> **PROBLEM**
The lines to copy are those holding the string "reference" in the entries below.

Records drawn from a dataset
● ● ● ● ● ● ●

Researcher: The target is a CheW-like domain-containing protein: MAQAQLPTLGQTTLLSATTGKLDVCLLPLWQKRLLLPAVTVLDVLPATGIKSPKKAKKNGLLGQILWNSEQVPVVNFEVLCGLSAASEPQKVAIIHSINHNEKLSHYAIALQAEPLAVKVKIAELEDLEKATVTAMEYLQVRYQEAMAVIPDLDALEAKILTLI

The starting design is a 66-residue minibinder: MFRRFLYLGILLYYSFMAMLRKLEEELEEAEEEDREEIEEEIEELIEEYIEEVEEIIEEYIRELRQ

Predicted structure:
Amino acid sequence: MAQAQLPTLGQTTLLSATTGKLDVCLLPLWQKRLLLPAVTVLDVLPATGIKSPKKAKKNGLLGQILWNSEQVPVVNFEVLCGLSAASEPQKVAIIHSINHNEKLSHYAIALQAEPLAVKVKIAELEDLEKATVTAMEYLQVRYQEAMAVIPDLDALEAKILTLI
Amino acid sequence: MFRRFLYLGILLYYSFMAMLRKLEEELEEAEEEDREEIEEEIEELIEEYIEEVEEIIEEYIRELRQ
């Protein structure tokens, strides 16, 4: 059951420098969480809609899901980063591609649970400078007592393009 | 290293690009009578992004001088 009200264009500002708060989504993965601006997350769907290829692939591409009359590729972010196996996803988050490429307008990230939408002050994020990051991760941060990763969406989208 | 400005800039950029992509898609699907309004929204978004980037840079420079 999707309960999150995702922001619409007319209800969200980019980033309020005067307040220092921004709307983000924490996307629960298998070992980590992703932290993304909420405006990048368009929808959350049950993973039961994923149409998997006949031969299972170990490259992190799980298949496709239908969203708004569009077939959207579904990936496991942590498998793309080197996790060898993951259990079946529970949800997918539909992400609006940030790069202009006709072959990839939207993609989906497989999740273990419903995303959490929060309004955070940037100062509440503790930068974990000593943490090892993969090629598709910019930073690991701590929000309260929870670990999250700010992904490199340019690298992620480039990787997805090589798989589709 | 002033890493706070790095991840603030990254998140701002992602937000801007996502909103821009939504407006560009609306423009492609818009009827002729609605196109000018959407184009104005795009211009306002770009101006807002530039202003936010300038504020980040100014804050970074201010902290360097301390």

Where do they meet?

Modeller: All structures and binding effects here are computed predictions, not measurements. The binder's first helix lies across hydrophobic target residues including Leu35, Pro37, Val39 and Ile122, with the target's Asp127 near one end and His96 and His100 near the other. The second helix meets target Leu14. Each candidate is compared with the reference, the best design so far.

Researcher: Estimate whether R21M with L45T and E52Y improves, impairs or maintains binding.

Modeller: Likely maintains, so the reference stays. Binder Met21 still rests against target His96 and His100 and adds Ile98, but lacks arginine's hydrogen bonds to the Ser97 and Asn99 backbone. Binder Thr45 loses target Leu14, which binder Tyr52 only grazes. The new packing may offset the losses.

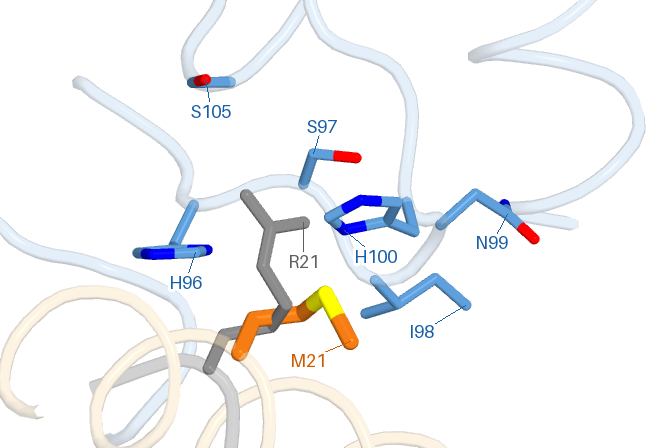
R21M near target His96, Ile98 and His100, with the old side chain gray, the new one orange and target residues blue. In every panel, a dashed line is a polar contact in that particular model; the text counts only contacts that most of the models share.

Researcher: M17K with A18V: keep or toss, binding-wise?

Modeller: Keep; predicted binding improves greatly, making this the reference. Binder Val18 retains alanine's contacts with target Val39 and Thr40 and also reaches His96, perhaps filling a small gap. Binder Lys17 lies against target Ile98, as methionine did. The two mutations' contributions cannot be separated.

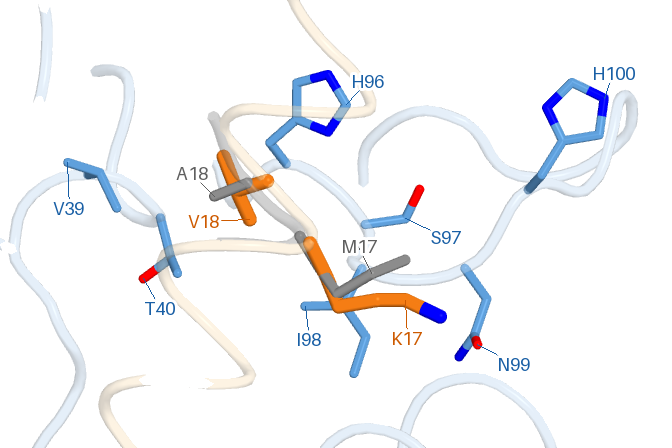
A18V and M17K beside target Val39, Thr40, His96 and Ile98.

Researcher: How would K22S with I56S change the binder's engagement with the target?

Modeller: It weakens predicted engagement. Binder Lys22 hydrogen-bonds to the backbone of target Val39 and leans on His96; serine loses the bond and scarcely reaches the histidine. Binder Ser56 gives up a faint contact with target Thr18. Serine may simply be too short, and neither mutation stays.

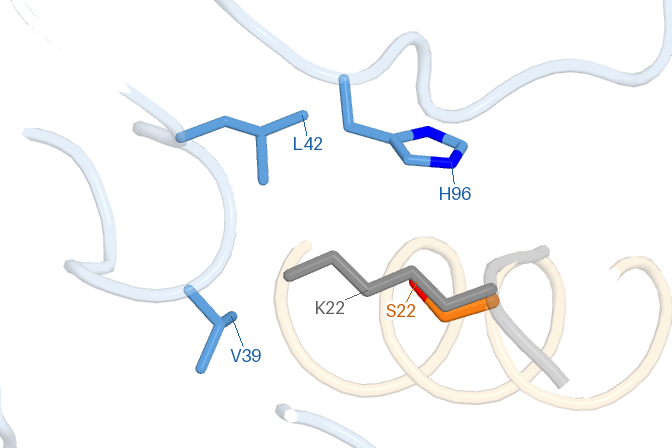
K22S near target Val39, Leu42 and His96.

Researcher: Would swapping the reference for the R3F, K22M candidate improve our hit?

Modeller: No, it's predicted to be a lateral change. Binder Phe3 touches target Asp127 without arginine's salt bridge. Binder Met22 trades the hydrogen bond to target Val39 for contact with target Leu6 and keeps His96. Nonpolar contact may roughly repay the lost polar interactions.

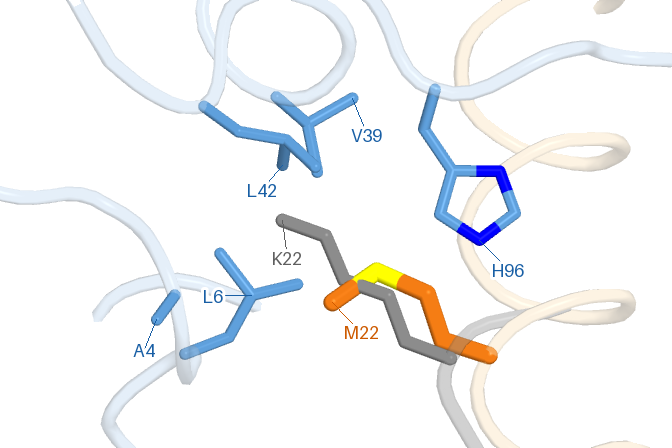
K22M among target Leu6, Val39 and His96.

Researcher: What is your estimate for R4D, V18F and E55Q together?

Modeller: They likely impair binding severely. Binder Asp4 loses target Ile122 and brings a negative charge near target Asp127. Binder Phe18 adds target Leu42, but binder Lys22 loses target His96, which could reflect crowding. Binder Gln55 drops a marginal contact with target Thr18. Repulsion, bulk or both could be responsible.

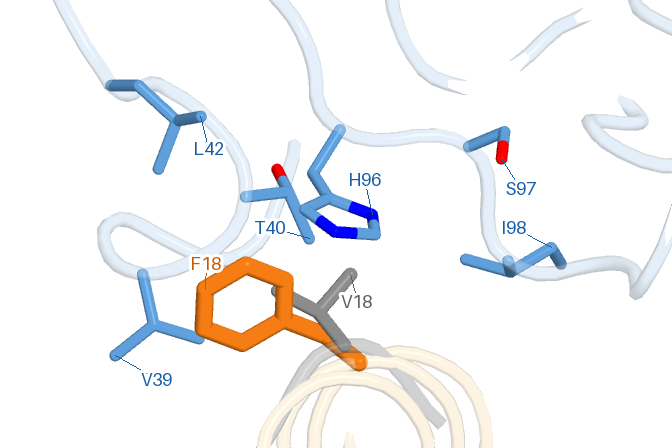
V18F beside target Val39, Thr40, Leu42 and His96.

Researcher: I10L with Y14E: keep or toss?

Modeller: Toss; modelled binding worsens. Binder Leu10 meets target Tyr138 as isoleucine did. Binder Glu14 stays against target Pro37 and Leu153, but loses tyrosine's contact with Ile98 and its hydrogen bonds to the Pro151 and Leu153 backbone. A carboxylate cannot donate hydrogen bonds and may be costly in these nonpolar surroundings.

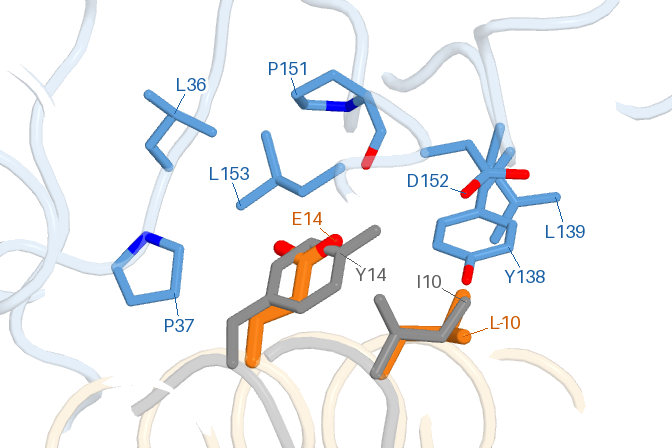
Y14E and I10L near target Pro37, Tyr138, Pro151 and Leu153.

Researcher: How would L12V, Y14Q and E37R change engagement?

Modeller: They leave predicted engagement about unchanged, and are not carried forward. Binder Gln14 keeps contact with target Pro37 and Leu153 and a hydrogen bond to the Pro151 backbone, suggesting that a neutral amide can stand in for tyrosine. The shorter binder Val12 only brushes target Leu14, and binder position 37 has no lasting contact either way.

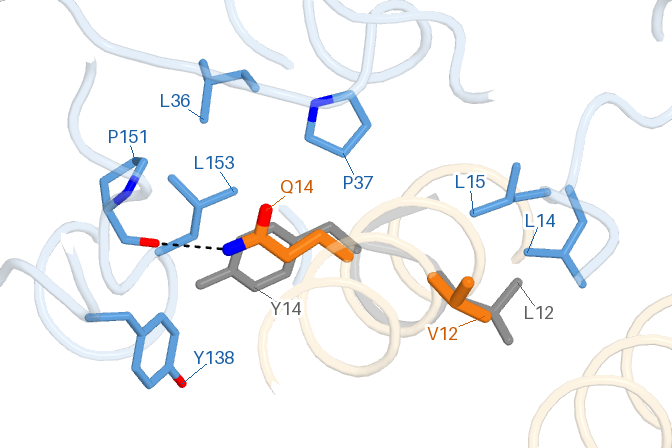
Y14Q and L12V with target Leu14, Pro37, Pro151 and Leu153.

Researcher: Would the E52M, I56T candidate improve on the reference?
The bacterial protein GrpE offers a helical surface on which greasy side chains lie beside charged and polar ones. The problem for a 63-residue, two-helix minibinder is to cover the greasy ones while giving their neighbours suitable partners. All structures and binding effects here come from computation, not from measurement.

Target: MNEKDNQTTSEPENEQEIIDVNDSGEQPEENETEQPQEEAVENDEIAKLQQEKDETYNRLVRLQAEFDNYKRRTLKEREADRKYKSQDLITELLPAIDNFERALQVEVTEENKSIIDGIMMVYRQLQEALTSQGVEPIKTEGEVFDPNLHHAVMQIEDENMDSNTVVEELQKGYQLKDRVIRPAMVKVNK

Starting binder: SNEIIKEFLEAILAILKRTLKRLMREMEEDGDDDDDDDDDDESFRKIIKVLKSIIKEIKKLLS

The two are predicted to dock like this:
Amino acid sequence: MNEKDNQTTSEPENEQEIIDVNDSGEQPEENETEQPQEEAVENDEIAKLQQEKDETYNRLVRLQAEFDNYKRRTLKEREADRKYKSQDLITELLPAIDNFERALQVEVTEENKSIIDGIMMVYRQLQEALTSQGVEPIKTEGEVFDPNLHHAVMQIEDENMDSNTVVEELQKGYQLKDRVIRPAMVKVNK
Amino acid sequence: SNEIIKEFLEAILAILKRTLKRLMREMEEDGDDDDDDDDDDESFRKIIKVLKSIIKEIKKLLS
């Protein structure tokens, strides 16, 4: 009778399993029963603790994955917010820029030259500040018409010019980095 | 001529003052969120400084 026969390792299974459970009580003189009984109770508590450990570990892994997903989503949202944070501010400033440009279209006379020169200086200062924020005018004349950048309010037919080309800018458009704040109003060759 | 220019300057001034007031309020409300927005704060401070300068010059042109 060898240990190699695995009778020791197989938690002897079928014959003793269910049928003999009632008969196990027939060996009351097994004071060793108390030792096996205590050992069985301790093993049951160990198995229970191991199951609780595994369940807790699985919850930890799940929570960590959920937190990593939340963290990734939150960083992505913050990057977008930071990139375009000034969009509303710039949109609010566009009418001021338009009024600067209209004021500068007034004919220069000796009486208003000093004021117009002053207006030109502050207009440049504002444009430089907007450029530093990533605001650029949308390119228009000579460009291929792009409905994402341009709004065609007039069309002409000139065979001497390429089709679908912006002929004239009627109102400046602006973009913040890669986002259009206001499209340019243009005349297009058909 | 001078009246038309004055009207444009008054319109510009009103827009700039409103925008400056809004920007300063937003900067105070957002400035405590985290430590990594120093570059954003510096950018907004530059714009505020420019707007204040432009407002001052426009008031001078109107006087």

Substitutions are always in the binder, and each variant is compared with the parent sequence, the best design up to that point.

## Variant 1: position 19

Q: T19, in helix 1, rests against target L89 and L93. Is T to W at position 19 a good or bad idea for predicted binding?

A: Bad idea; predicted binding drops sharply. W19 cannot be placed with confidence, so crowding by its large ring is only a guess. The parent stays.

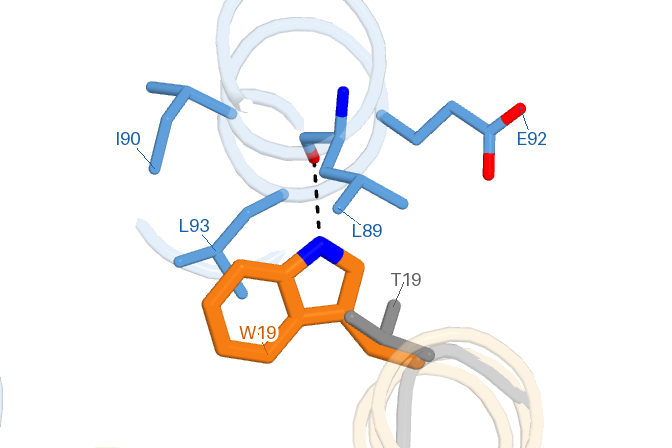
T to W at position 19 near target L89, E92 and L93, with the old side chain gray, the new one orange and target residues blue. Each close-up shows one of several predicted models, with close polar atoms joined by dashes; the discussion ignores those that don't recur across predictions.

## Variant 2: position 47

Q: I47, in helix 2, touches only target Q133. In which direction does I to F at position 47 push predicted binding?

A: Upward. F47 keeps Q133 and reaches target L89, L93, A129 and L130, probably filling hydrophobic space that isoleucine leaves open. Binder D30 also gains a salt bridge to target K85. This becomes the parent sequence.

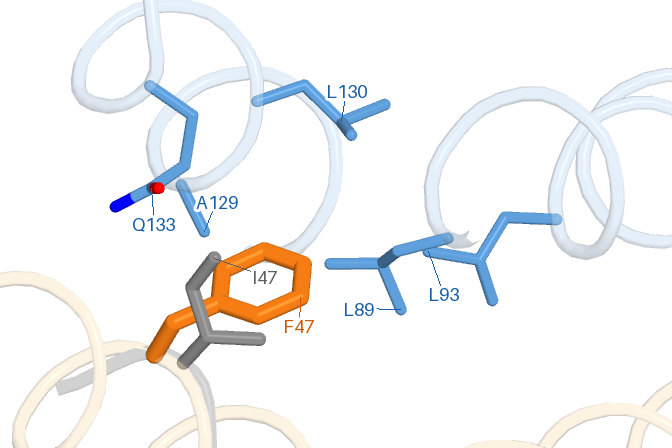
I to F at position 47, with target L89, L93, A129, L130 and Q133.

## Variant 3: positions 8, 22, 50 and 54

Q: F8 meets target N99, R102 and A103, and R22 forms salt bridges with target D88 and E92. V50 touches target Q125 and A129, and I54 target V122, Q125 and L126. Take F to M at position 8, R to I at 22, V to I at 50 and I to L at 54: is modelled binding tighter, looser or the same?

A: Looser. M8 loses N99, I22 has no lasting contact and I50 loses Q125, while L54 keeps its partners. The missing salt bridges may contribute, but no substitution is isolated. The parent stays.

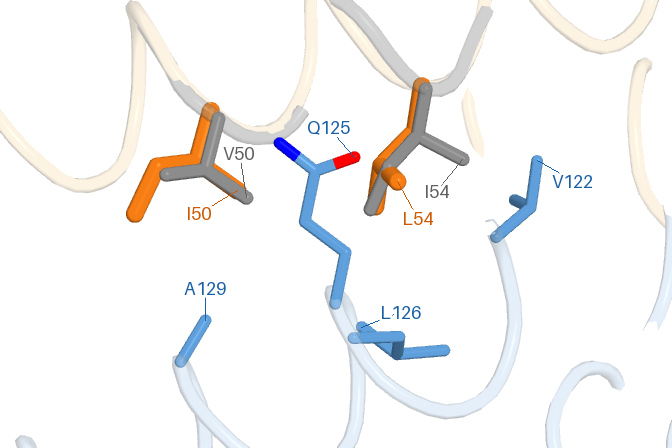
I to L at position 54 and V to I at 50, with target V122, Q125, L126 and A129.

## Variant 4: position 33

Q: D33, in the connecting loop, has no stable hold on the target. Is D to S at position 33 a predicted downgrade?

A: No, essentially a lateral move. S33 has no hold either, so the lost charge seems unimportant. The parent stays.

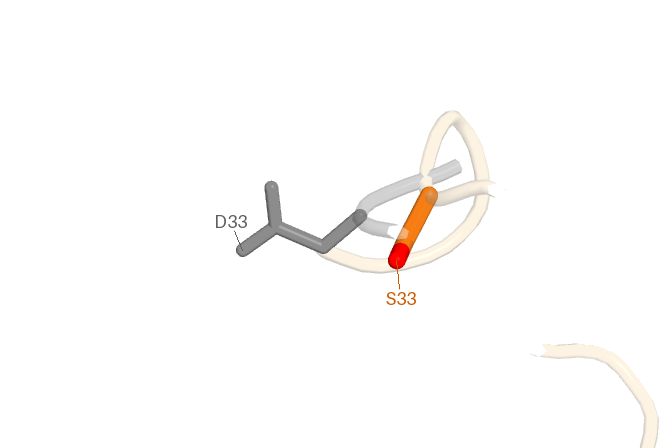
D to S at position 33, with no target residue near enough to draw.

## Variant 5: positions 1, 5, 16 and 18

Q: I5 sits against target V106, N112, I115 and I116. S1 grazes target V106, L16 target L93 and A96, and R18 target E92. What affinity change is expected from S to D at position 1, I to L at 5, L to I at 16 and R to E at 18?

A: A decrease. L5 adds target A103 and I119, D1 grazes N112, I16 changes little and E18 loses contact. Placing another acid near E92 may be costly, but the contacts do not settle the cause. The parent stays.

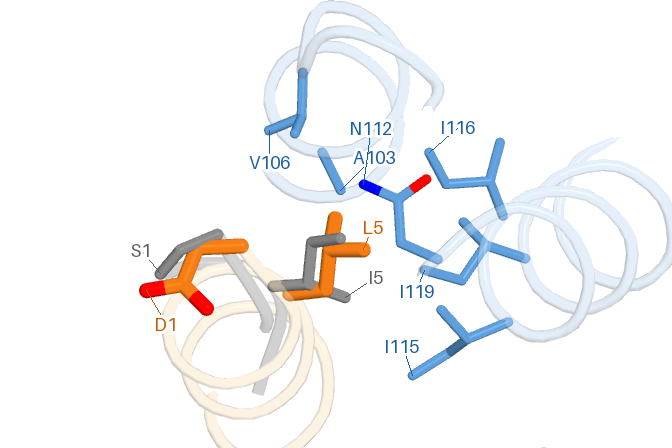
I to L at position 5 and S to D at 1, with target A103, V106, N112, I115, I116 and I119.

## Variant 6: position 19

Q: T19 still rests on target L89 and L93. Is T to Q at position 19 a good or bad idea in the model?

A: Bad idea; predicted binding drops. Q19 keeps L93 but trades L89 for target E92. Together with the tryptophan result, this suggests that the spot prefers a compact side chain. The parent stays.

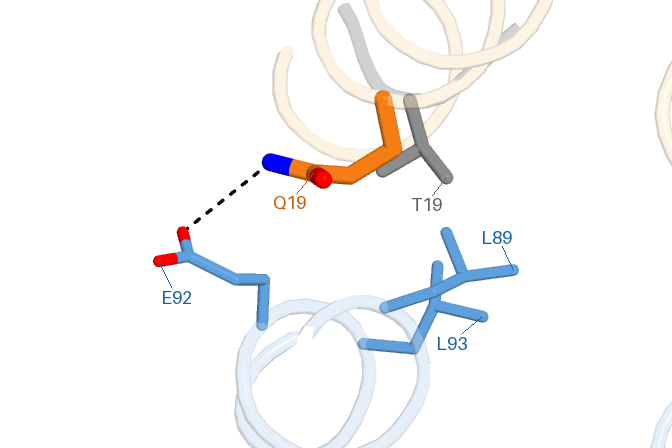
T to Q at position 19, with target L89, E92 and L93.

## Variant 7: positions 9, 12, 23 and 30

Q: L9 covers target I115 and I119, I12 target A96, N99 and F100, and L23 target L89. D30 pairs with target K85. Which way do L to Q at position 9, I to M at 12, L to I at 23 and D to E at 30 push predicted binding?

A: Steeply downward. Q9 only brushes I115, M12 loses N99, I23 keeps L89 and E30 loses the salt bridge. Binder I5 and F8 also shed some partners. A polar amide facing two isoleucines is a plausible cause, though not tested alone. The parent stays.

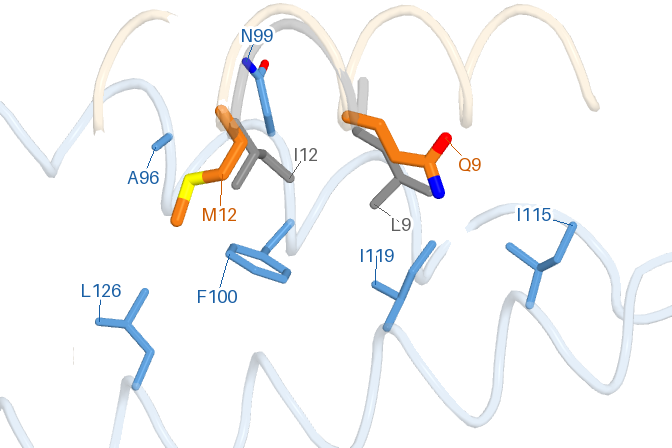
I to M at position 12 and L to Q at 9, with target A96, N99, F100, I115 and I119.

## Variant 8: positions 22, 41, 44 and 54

● ● ● ● ● ● ●

> **PROBLEM SOLUTION**
Modeller: All structures and binding effects here are computed predictions, not measurements. The binder's first helix lies across hydrophobic target residues including Leu35, Pro37, Val39 and Ile122, with the target's Asp127 near one end and His96 and His100 near the other. The second helix meets target Leu14. Each candidate is compared with the reference, the best design so far.
Modeller: Likely maintains, so the reference stays. Binder Met21 still rests against target His96 and His100 and adds Ile98, but lacks arginine's hydrogen bonds to the Ser97 and Asn99 backbone. Binder Thr45 loses target Leu14, which binder Tyr52 only grazes. The new packing may offset the losses.
Modeller: Keep; predicted binding improves greatly, making this the reference. Binder Val18 retains alanine's contacts with target Val39 and Thr40 and also reaches His96, perhaps filling a small gap. Binder Lys17 lies against target Ile98, as methionine did. The two mutations' contributions cannot be separated.
Researcher: Would swapping the reference for the R3F, K22M candidate improve our hit?
Researcher: Would the E52M, I56T candidate improve on the reference?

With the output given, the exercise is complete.